● **Problem to work on**
Could you return only the lines that run from the line with "Tyr93 lies against" through the final line of the data, exactly as they stand?
===============
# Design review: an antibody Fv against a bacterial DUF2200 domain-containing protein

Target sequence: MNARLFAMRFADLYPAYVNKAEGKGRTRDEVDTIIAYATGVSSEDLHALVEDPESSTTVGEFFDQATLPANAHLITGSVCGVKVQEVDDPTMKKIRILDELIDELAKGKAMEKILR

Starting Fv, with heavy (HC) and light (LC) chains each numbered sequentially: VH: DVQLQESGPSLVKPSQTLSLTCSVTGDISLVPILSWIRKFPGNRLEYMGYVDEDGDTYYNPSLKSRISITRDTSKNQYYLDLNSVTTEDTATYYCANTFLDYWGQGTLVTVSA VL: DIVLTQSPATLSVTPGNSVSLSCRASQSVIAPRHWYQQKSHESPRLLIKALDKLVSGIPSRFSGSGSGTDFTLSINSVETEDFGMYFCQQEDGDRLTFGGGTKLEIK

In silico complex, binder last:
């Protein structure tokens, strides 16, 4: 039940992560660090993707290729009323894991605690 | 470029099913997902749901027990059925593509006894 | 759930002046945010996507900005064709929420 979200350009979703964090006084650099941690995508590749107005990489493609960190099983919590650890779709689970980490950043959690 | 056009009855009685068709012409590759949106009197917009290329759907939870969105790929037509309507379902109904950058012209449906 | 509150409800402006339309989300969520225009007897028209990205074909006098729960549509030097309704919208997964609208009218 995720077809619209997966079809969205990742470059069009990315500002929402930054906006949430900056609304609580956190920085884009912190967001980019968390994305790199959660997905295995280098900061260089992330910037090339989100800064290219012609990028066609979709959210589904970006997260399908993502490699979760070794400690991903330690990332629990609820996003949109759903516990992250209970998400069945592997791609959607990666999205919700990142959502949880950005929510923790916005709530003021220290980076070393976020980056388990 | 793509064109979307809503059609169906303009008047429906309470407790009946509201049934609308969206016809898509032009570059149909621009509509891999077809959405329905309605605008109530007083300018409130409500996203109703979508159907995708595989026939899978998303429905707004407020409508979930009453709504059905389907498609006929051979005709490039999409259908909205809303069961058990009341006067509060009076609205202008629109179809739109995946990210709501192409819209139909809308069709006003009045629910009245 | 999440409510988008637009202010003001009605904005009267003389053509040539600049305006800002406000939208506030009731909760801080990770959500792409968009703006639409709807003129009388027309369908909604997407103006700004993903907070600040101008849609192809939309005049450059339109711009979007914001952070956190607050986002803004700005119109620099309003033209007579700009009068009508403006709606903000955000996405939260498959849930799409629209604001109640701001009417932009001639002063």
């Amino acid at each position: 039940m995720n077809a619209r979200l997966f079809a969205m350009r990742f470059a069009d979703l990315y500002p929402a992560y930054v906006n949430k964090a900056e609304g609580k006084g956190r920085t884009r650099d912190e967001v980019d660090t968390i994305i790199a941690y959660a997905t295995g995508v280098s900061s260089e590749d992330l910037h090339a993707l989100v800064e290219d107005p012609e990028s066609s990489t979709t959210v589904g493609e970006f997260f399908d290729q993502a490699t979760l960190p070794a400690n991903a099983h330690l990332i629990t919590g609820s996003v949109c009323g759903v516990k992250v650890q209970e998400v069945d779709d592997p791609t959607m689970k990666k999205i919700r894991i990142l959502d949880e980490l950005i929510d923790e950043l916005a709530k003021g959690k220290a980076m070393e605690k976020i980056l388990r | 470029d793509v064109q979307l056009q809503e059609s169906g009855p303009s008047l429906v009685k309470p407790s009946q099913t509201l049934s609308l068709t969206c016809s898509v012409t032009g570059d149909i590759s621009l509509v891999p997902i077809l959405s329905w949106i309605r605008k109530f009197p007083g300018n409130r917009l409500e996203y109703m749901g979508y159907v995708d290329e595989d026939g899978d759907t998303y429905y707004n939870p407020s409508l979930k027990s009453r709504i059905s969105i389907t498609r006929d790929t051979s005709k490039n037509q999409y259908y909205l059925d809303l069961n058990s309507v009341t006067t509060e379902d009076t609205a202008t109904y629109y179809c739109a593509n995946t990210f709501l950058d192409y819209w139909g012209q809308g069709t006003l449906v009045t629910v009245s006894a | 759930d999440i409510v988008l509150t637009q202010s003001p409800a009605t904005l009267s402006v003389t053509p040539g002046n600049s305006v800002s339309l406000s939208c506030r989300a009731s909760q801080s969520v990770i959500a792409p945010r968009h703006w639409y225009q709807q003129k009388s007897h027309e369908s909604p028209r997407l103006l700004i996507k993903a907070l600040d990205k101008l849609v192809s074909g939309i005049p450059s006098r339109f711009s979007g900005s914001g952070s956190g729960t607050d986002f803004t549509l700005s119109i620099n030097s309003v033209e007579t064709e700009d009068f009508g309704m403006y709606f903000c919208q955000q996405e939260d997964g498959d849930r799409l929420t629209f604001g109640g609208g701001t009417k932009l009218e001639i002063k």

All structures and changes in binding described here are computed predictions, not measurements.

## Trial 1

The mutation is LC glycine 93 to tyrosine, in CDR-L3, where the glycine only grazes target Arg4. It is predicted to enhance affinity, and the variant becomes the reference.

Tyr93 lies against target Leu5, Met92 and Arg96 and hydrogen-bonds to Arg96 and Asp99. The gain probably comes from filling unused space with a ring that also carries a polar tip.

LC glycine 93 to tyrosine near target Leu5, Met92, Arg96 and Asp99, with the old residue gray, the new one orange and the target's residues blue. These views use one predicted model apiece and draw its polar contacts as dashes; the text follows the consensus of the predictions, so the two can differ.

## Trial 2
===============
● **Your response**
Tyr93 lies against target Leu5, Met92 and Arg96 and hydrogen-bonds to Arg96 and Asp99. The gain probably comes from filling unused space with a ring that also carries a polar tip.

LC glycine 93 to tyrosine near target Leu5, Met92, Arg96 and Asp99, with the old residue gray, the new one orange and the target's residues blue. These views use one predicted model apiece and draw its polar contacts as dashes; the text follows the consensus of the predictions, so the two can differ.

## Trial 2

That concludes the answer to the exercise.